Надо сказать, что маршал де Рэ был, пожалуй, повеселее Бартока. Француз отдавал отчёт о пределах своей власти, венгр расширяет владения герцога до размеров Вселенной.
Вот женщина ступает по коридорам замка, отворяя двери, и видит за ними мир вместе с его "изнаночной" стороной. Цветы, короны, облака и озёра, сама природа и самое прекрасное (драгоценности) в искусстве окрашены кровью.
Музыка, вообще-то мрачная по преимуществу, в моменты распахивания дверей становится прозрачнее и радостнее, тяжесть титанов сменяется лёгкостью олимпийских богов.
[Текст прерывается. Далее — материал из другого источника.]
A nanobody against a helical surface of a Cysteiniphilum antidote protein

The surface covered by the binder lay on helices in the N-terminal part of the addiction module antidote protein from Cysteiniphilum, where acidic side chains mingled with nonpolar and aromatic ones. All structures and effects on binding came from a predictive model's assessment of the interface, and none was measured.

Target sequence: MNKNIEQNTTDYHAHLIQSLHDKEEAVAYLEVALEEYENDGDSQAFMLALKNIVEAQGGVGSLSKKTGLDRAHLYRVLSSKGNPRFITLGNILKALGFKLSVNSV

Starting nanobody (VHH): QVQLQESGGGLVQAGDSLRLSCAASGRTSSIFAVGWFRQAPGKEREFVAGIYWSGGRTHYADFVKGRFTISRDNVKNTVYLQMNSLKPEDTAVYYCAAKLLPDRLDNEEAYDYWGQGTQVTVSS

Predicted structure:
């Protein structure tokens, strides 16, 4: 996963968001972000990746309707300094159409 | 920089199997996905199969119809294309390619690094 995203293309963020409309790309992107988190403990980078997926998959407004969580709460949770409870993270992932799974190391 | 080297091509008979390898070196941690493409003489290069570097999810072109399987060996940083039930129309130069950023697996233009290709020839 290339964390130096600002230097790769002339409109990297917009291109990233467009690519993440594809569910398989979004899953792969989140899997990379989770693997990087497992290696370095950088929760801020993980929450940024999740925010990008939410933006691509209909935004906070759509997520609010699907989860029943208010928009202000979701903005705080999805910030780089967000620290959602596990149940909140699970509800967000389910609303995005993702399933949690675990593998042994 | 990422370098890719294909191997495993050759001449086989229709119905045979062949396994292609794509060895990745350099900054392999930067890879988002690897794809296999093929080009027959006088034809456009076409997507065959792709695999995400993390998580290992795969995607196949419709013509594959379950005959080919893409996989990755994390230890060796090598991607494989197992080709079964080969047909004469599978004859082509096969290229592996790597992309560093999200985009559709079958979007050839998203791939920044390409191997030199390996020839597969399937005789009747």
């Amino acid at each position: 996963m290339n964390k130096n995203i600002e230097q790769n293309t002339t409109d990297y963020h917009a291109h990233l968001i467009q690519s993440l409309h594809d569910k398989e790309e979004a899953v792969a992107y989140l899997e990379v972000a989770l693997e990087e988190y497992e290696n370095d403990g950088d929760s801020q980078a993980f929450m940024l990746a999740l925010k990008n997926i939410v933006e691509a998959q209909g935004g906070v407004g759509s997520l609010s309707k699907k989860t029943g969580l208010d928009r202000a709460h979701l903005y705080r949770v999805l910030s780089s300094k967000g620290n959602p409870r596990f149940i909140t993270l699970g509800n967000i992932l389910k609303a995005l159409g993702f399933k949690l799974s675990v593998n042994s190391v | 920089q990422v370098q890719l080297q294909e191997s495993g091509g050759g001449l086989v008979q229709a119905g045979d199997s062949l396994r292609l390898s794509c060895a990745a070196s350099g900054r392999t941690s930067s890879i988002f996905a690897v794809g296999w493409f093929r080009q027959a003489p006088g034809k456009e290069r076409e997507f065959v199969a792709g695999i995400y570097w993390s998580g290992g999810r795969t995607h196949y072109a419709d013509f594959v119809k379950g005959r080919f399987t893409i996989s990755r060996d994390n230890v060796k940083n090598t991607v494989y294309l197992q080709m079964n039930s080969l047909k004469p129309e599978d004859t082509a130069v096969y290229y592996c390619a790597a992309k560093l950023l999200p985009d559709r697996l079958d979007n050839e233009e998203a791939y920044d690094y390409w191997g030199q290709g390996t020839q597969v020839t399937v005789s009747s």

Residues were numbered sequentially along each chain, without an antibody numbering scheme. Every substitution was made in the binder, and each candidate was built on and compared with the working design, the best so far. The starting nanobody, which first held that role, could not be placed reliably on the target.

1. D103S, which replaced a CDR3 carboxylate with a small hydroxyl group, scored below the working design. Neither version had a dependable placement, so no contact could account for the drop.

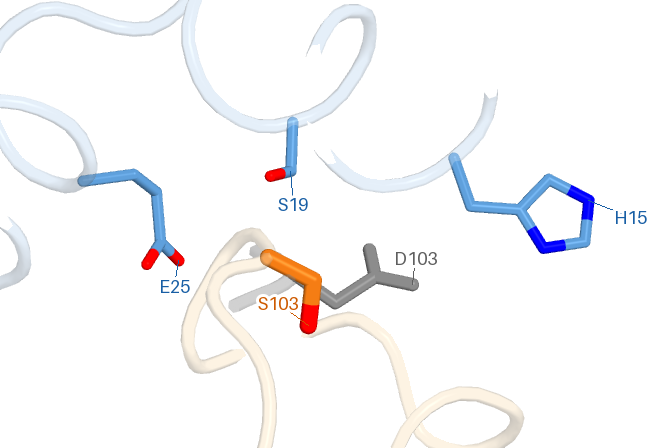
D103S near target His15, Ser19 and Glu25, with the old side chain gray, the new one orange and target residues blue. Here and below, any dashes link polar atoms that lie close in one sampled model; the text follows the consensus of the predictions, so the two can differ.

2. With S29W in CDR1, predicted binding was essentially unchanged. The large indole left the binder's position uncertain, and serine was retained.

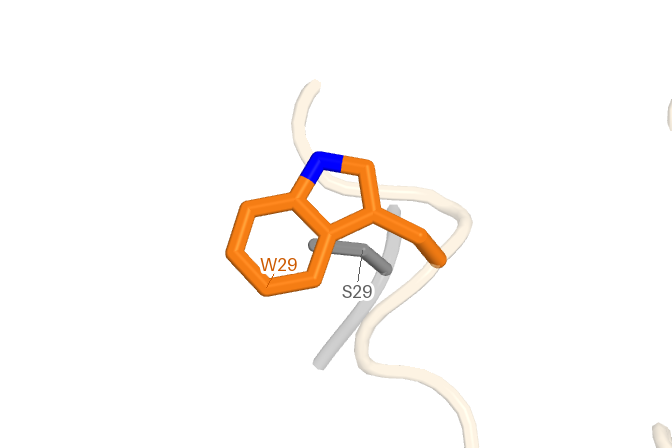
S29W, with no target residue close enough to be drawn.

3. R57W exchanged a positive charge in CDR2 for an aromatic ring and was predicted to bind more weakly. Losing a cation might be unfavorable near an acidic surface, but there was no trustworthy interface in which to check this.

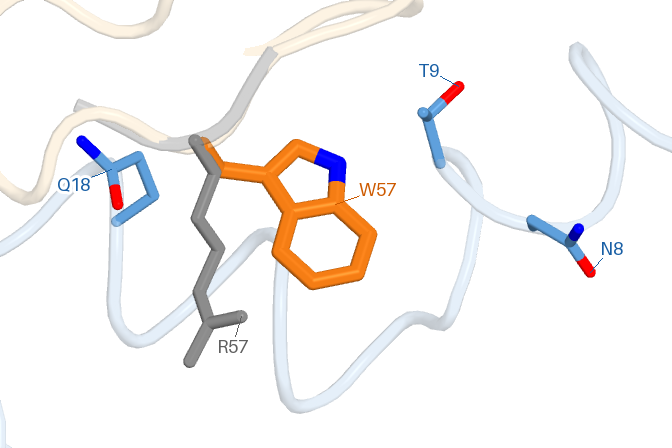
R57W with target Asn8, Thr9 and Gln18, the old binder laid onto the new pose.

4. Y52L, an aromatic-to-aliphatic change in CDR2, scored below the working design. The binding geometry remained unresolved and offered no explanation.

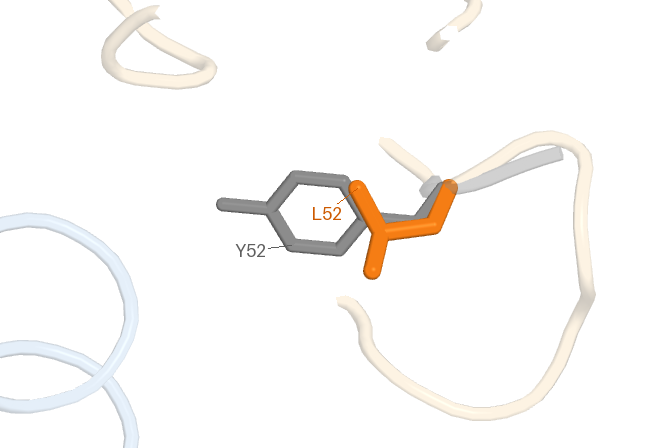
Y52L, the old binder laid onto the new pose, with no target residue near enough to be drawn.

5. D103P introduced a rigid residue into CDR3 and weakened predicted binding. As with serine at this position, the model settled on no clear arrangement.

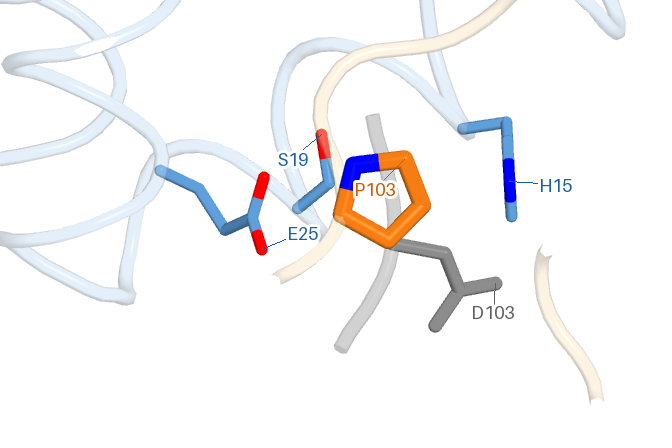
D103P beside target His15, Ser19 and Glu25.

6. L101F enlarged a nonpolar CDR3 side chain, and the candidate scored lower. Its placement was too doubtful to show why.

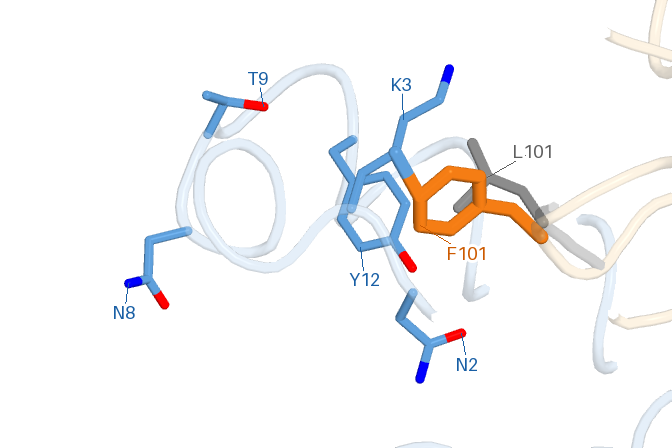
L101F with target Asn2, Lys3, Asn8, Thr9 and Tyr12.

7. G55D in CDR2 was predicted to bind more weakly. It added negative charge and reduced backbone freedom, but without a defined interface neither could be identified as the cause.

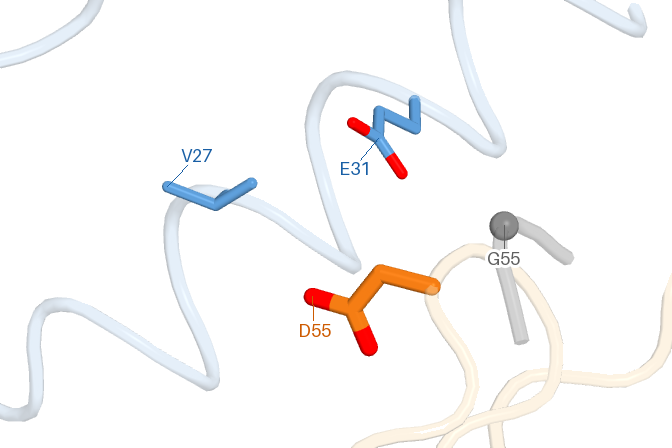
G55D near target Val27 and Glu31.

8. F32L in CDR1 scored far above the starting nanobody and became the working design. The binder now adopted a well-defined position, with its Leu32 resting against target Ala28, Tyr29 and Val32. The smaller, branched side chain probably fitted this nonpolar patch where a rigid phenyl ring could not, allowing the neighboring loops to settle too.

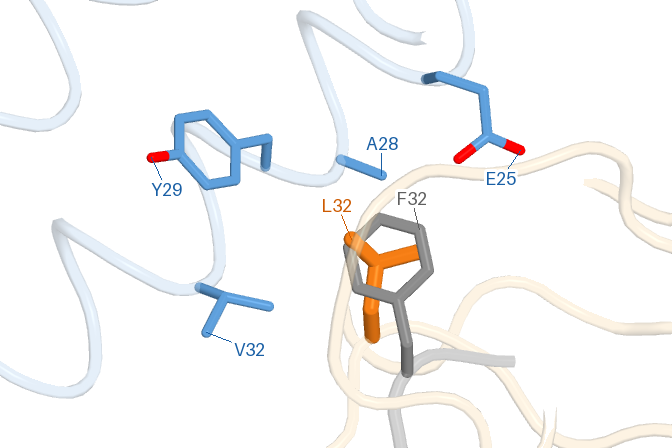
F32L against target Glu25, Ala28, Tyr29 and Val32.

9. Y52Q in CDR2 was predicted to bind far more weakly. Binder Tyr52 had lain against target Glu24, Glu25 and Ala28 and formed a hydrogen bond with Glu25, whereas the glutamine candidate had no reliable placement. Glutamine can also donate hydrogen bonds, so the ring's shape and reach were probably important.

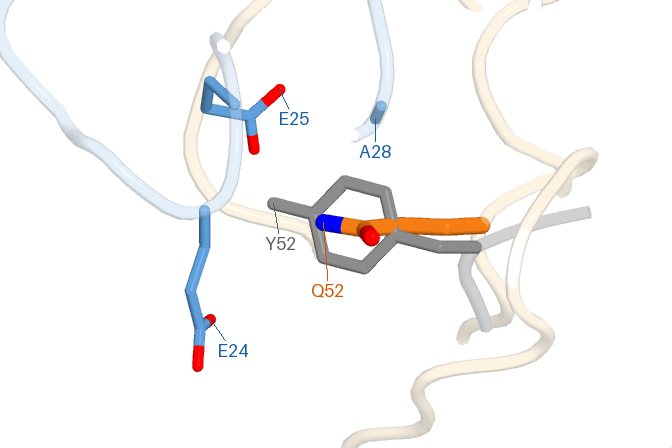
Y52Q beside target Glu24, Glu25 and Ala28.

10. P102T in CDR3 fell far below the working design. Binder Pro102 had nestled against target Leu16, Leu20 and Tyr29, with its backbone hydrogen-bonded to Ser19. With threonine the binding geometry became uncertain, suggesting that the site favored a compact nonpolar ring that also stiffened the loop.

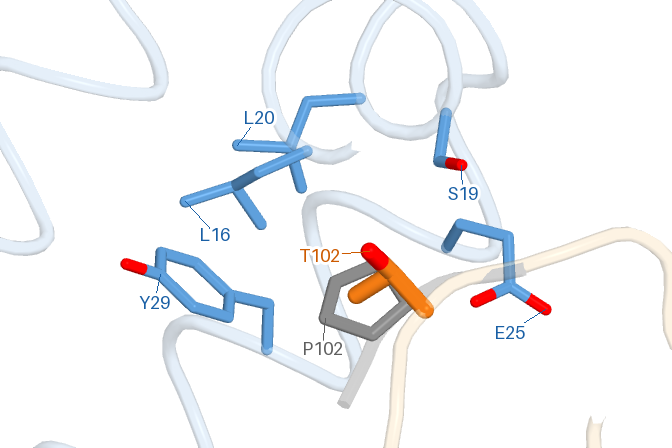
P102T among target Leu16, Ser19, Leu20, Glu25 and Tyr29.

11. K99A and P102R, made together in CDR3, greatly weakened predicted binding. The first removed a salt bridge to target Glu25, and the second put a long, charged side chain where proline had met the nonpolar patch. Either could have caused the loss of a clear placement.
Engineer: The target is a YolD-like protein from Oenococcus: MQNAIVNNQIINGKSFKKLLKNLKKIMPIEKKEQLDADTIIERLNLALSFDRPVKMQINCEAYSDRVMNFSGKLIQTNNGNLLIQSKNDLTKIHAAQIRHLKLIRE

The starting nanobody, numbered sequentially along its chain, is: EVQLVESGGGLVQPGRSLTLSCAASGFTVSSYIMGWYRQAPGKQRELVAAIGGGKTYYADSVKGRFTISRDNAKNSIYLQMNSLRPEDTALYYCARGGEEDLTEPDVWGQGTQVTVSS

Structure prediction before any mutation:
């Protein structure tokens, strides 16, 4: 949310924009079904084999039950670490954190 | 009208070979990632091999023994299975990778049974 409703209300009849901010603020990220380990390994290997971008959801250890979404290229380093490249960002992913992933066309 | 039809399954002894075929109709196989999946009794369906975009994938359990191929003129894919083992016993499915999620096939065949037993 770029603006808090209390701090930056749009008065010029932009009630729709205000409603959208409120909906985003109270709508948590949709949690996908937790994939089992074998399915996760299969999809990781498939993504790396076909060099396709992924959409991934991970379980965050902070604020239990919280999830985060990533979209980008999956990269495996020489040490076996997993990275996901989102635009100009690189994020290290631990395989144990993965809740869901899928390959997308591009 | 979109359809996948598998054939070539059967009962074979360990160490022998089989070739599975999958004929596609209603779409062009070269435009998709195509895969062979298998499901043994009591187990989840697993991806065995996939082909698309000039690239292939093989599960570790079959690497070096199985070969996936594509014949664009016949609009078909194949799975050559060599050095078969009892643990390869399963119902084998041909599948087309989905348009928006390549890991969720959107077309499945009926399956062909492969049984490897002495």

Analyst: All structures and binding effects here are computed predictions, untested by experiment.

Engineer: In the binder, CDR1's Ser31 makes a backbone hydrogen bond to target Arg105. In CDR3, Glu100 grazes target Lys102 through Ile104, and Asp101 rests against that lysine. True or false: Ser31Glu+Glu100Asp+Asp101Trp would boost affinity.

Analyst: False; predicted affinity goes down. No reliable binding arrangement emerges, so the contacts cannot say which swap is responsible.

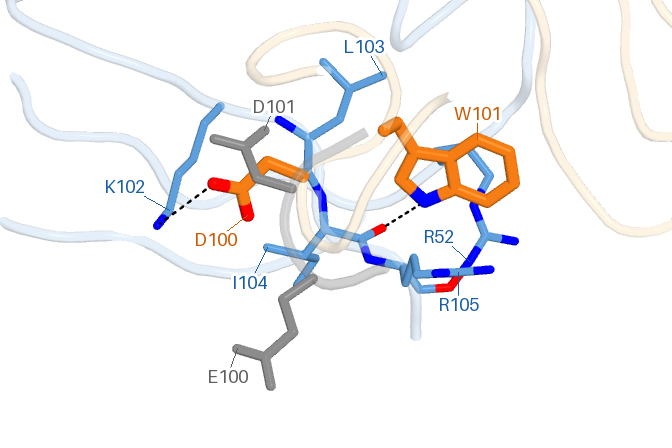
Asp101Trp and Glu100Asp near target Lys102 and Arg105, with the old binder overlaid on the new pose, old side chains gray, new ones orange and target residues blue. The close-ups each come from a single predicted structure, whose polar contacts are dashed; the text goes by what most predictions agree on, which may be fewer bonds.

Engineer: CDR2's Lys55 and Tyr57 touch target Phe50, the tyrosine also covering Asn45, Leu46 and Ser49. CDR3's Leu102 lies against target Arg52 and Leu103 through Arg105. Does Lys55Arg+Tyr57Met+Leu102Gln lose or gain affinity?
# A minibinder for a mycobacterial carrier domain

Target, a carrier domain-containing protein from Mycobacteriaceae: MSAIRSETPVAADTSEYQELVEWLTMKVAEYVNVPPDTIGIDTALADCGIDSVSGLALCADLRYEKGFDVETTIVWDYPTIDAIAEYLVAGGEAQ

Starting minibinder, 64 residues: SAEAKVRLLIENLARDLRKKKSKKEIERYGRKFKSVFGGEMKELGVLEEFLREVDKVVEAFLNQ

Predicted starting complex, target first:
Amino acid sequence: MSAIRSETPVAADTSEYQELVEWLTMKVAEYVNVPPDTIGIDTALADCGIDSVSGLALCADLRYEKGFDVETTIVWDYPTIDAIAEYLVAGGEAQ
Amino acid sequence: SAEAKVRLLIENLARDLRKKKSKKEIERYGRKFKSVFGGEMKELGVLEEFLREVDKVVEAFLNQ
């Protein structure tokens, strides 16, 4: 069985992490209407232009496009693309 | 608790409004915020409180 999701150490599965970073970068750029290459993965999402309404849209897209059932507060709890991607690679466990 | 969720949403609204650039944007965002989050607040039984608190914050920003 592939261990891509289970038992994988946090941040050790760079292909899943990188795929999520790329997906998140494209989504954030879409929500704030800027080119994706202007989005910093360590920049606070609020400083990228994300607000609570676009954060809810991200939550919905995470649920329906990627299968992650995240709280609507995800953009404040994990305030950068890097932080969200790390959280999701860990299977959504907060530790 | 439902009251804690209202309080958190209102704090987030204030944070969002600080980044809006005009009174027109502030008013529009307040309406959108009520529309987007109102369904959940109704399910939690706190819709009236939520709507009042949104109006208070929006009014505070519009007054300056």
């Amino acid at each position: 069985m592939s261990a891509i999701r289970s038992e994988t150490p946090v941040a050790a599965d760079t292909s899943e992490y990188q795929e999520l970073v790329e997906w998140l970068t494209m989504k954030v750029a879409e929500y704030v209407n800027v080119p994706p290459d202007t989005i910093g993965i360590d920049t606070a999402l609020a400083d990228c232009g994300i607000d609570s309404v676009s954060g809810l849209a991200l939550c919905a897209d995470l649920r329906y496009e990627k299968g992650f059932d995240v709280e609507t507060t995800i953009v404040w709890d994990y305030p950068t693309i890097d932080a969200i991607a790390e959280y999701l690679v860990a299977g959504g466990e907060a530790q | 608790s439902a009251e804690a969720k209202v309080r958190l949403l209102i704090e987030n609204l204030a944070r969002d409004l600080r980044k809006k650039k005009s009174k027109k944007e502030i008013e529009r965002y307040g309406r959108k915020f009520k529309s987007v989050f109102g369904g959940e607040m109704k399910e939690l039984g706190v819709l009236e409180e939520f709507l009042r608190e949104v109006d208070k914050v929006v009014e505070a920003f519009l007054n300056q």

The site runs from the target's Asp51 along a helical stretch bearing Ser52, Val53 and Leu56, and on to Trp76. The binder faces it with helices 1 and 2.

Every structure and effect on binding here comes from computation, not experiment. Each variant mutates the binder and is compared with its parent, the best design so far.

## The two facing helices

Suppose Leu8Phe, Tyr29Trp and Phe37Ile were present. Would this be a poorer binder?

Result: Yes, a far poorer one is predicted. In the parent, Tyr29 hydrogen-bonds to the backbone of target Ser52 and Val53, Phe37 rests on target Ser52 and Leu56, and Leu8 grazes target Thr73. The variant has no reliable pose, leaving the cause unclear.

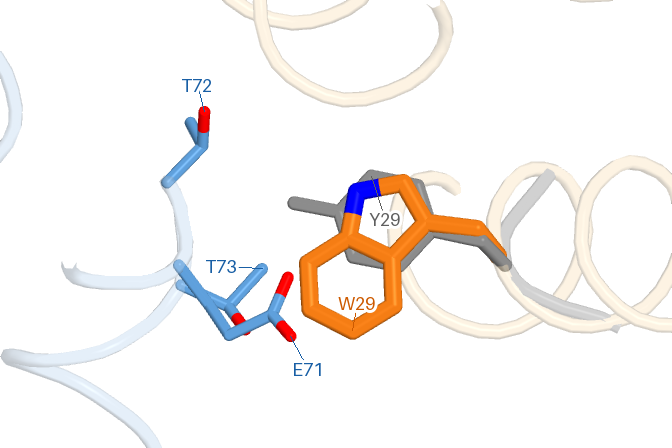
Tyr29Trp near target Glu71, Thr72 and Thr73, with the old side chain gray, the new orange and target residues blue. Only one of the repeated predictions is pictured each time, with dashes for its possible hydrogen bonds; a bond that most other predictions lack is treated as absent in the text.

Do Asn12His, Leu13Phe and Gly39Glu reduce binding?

Пустое! Мир утверждается насилием, поэтому ясные тона Барток обрывает новой тяжестью. Барток не любит "синебородый" мир Балажа-Метерлинка, но он, кажется, не представляет, что этот мир — выдумка мрачного финансового гения карфагенян. А вовсе не истина.
Тем временем девушка отпирает замки. Последний — три женщины! Это прежние жёны герцога. Они не мертвы. Они в плену. Данный эпизод можно решить по-разному, но режиссёр приступил к его реализации с незаурядной чуткостью: жёны герцога суть три старухи, что сразу заставляет вспомнить о мойрах. Или о римских парках. И о том, что было бы с последними, победи Карфаген римлян.
Три жены герцога — три пленённые мойры — олицетворяют у Метерлинка утро, день и вечер, то есть служат значимыми маркерами персональной жизни. Утром появилась Лахесис и отмерила нить. Весь день её прядёт Клото. Вечером нить перережет неотвратимая Атропос.
Так будет всегда, пока не наступит настоящая ночь, в недрах которой родится новый мир. Этой ночью символически является Юдит. Не зря на сцене она единственная умирает — финал застаёт герцога с занесённым над женщиной клинком, в то время как три прежние супруги выражают недвусмысленную готовность отдаться "здесь и сейчас", ибо эта готовность — их единственное "всегда" смирившихся с насилием наложниц.